[Records for the task — start]
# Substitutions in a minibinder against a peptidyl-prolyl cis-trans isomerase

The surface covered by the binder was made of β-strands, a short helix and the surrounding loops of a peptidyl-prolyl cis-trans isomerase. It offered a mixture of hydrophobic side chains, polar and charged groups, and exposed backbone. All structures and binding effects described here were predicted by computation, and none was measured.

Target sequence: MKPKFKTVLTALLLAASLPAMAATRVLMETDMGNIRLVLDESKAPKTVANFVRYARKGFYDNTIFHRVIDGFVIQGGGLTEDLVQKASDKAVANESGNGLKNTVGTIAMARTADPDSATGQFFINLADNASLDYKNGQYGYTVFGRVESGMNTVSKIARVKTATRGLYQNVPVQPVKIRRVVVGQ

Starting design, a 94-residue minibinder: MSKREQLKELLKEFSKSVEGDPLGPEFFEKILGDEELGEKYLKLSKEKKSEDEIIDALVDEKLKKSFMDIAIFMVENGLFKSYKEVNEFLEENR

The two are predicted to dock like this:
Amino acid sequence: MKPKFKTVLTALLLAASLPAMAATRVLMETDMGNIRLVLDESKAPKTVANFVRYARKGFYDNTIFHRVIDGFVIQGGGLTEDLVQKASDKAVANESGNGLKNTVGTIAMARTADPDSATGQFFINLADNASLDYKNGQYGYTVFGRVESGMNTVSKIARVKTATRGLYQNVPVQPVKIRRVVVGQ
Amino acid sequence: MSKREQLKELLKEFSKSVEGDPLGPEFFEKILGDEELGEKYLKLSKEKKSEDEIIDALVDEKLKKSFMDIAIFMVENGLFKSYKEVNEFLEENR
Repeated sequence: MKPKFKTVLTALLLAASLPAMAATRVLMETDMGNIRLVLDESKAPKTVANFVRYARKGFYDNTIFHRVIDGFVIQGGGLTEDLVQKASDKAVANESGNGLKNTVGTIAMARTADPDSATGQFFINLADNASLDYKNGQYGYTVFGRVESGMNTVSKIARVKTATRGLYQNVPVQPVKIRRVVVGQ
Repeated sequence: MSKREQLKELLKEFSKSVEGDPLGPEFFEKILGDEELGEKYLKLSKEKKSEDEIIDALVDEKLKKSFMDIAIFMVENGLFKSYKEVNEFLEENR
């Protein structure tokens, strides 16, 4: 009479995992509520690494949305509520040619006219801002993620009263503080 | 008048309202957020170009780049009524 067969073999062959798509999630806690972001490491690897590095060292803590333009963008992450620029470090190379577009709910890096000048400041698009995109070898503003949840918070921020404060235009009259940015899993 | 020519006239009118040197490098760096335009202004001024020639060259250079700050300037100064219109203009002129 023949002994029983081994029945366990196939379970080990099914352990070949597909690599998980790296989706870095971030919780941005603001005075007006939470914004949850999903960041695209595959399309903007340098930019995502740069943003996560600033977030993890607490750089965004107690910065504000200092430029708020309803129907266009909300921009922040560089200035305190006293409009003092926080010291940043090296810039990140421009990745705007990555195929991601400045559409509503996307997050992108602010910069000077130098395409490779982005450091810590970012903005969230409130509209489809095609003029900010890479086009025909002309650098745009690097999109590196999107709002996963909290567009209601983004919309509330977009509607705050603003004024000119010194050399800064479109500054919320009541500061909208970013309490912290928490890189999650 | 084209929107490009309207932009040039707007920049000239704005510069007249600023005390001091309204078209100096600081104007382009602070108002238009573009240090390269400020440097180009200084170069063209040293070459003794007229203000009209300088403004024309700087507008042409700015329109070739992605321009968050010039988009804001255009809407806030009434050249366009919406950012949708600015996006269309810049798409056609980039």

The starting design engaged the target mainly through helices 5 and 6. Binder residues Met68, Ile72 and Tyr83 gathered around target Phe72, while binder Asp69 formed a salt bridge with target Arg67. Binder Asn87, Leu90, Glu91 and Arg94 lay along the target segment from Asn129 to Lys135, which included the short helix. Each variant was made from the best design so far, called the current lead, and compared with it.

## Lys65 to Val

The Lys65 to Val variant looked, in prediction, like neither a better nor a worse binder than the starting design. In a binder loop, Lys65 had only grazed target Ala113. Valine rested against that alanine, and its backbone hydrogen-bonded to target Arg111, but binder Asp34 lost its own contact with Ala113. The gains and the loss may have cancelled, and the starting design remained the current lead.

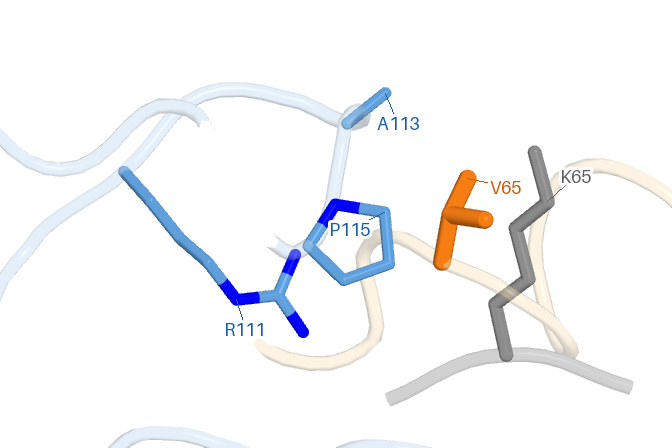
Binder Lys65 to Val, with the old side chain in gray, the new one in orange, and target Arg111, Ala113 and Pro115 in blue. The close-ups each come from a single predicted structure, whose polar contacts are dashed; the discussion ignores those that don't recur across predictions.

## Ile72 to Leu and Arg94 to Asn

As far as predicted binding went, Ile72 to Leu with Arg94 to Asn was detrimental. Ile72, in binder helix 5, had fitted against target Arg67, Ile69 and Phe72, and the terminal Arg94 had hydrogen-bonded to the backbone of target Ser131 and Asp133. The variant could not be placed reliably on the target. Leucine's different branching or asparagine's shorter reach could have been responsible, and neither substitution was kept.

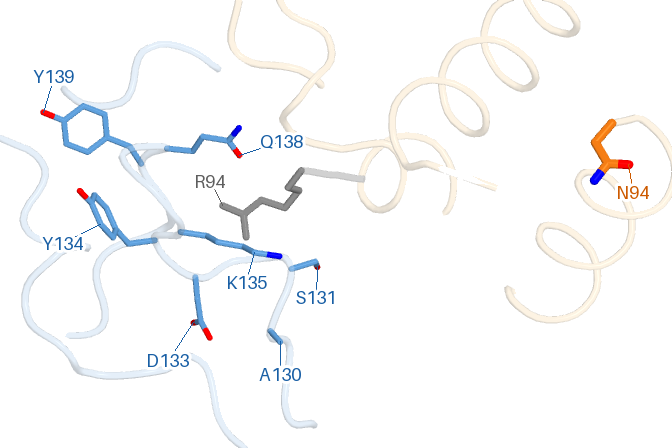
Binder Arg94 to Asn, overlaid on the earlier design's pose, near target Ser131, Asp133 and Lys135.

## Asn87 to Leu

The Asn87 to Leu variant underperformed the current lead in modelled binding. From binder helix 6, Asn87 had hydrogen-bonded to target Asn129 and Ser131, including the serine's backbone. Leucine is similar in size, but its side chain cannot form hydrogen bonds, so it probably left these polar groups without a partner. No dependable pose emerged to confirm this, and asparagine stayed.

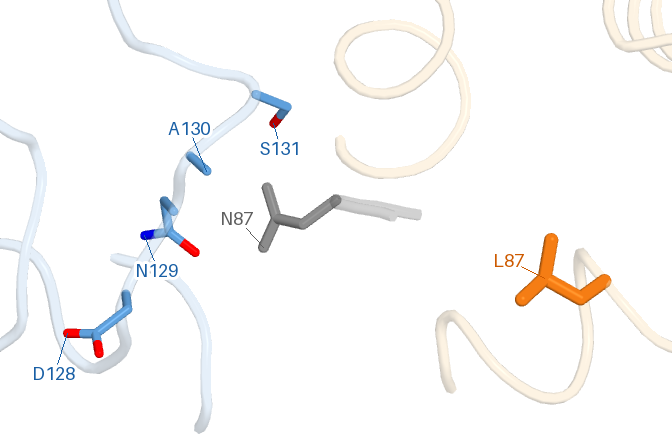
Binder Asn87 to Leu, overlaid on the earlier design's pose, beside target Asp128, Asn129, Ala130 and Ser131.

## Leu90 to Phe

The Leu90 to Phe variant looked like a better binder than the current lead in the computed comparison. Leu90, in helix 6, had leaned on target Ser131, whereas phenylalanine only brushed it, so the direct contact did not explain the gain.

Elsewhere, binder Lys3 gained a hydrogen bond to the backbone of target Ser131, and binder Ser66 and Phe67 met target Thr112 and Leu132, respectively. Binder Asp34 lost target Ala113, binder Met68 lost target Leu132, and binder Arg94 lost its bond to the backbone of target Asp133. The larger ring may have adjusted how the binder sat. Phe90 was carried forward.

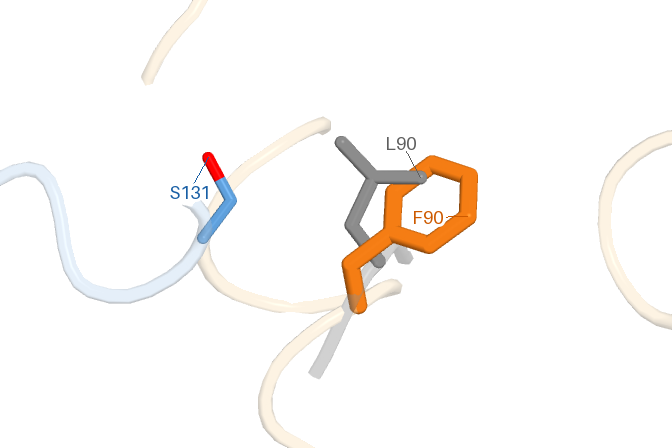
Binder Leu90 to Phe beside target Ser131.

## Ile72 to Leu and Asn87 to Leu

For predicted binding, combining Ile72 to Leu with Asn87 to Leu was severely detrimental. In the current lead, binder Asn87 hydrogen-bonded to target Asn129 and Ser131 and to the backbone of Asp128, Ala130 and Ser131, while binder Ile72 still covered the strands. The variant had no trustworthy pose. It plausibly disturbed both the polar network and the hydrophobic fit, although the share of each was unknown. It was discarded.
[Records for the task — finish]
● Task to carry out
Write every entry out again exactly, images omitted.

● Answer to this task
# Substitutions in a minibinder against a peptidyl-prolyl cis-trans isomerase

The surface covered by the binder was made of β-strands, a short helix and the surrounding loops of a peptidyl-prolyl cis-trans isomerase. It offered a mixture of hydrophobic side chains, polar and charged groups, and exposed backbone. All structures and binding effects described here were predicted by computation, and none was measured.

Target sequence: MKPKFKTVLTALLLAASLPAMAATRVLMETDMGNIRLVLDESKAPKTVANFVRYARKGFYDNTIFHRVIDGFVIQGGGLTEDLVQKASDKAVANESGNGLKNTVGTIAMARTADPDSATGQFFINLADNASLDYKNGQYGYTVFGRVESGMNTVSKIARVKTATRGLYQNVPVQPVKIRRVVVGQ

Starting design, a 94-residue minibinder: MSKREQLKELLKEFSKSVEGDPLGPEFFEKILGDEELGEKYLKLSKEKKSEDEIIDALVDEKLKKSFMDIAIFMVENGLFKSYKEVNEFLEENR

The two are predicted to dock like this:
Amino acid sequence: MKPKFKTVLTALLLAASLPAMAATRVLMETDMGNIRLVLDESKAPKTVANFVRYARKGFYDNTIFHRVIDGFVIQGGGLTEDLVQKASDKAVANESGNGLKNTVGTIAMARTADPDSATGQFFINLADNASLDYKNGQYGYTVFGRVESGMNTVSKIARVKTATRGLYQNVPVQPVKIRRVVVGQ
Amino acid sequence: MSKREQLKELLKEFSKSVEGDPLGPEFFEKILGDEELGEKYLKLSKEKKSEDEIIDALVDEKLKKSFMDIAIFMVENGLFKSYKEVNEFLEENR
Repeated sequence: MKPKFKTVLTALLLAASLPAMAATRVLMETDMGNIRLVLDESKAPKTVANFVRYARKGFYDNTIFHRVIDGFVIQGGGLTEDLVQKASDKAVANESGNGLKNTVGTIAMARTADPDSATGQFFINLADNASLDYKNGQYGYTVFGRVESGMNTVSKIARVKTATRGLYQNVPVQPVKIRRVVVGQ
Repeated sequence: MSKREQLKELLKEFSKSVEGDPLGPEFFEKILGDEELGEKYLKLSKEKKSEDEIIDALVDEKLKKSFMDIAIFMVENGLFKSYKEVNEFLEENR
């Protein structure tokens, strides 16, 4: 009479995992509520690494949305509520040619006219801002993620009263503080 | 008048309202957020170009780049009524 067969073999062959798509999630806690972001490491690897590095060292803590333009963008992450620029470090190379577009709910890096000048400041698009995109070898503003949840918070921020404060235009009259940015899993 | 020519006239009118040197490098760096335009202004001024020639060259250079700050300037100064219109203009002129 023949002994029983081994029945366990196939379970080990099914352990070949597909690599998980790296989706870095971030919780941005603001005075007006939470914004949850999903960041695209595959399309903007340098930019995502740069943003996560600033977030993890607490750089965004107690910065504000200092430029708020309803129907266009909300921009922040560089200035305190006293409009003092926080010291940043090296810039990140421009990745705007990555195929991601400045559409509503996307997050992108602010910069000077130098395409490779982005450091810590970012903005969230409130509209489809095609003029900010890479086009025909002309650098745009690097999109590196999107709002996963909290567009209601983004919309509330977009509607705050603003004024000119010194050399800064479109500054919320009541500061909208970013309490912290928490890189999650 | 084209929107490009309207932009040039707007920049000239704005510069007249600023005390001091309204078209100096600081104007382009602070108002238009573009240090390269400020440097180009200084170069063209040293070459003794007229203000009209300088403004024309700087507008042409700015329109070739992605321009968050010039988009804001255009809407806030009434050249366009919406950012949708600015996006269309810049798409056609980039």

The starting design engaged the target mainly through helices 5 and 6. Binder residues Met68, Ile72 and Tyr83 gathered around target Phe72, while binder Asp69 formed a salt bridge with target Arg67. Binder Asn87, Leu90, Glu91 and Arg94 lay along the target segment from Asn129 to Lys135, which included the short helix. Each variant was made from the best design so far, called the current lead, and compared with it.

## Lys65 to Val

The Lys65 to Val variant looked, in prediction, like neither a better nor a worse binder than the starting design. In a binder loop, Lys65 had only grazed target Ala113. Valine rested against that alanine, and its backbone hydrogen-bonded to target Arg111, but binder Asp34 lost its own contact with Ala113. The gains and the loss may have cancelled, and the starting design remained the current lead.

Binder Lys65 to Val, with the old side chain in gray, the new one in orange, and target Arg111, Ala113 and Pro115 in blue. The close-ups each come from a single predicted structure, whose polar contacts are dashed; the discussion ignores those that don't recur across predictions.

## Ile72 to Leu and Arg94 to Asn

As far as predicted binding went, Ile72 to Leu with Arg94 to Asn was detrimental. Ile72, in binder helix 5, had fitted against target Arg67, Ile69 and Phe72, and the terminal Arg94 had hydrogen-bonded to the backbone of target Ser131 and Asp133. The variant could not be placed reliably on the target. Leucine's different branching or asparagine's shorter reach could have been responsible, and neither substitution was kept.

Binder Arg94 to Asn, overlaid on the earlier design's pose, near target Ser131, Asp133 and Lys135.

## Asn87 to Leu

The Asn87 to Leu variant underperformed the current lead in modelled binding. From binder helix 6, Asn87 had hydrogen-bonded to target Asn129 and Ser131, including the serine's backbone. Leucine is similar in size, but its side chain cannot form hydrogen bonds, so it probably left these polar groups without a partner. No dependable pose emerged to confirm this, and asparagine stayed.

Binder Asn87 to Leu, overlaid on the earlier design's pose, beside target Asp128, Asn129, Ala130 and Ser131.

## Leu90 to Phe

The Leu90 to Phe variant looked like a better binder than the current lead in the computed comparison. Leu90, in helix 6, had leaned on target Ser131, whereas phenylalanine only brushed it, so the direct contact did not explain the gain.

Elsewhere, binder Lys3 gained a hydrogen bond to the backbone of target Ser131, and binder Ser66 and Phe67 met target Thr112 and Leu132, respectively. Binder Asp34 lost target Ala113, binder Met68 lost target Leu132, and binder Arg94 lost its bond to the backbone of target Asp133. The larger ring may have adjusted how the binder sat. Phe90 was carried forward.

Binder Leu90 to Phe beside target Ser131.

## Ile72 to Leu and Asn87 to Leu

For predicted binding, combining Ile72 to Leu with Asn87 to Leu was severely detrimental. In the current lead, binder Asn87 hydrogen-bonded to target Asn129 and Ser131 and to the backbone of Asp128, Ala130 and Ser131, while binder Ile72 still covered the strands. The variant had no trustworthy pose. It plausibly disturbed both the polar network and the hydrophobic fit, although the share of each was unknown. It was discarded.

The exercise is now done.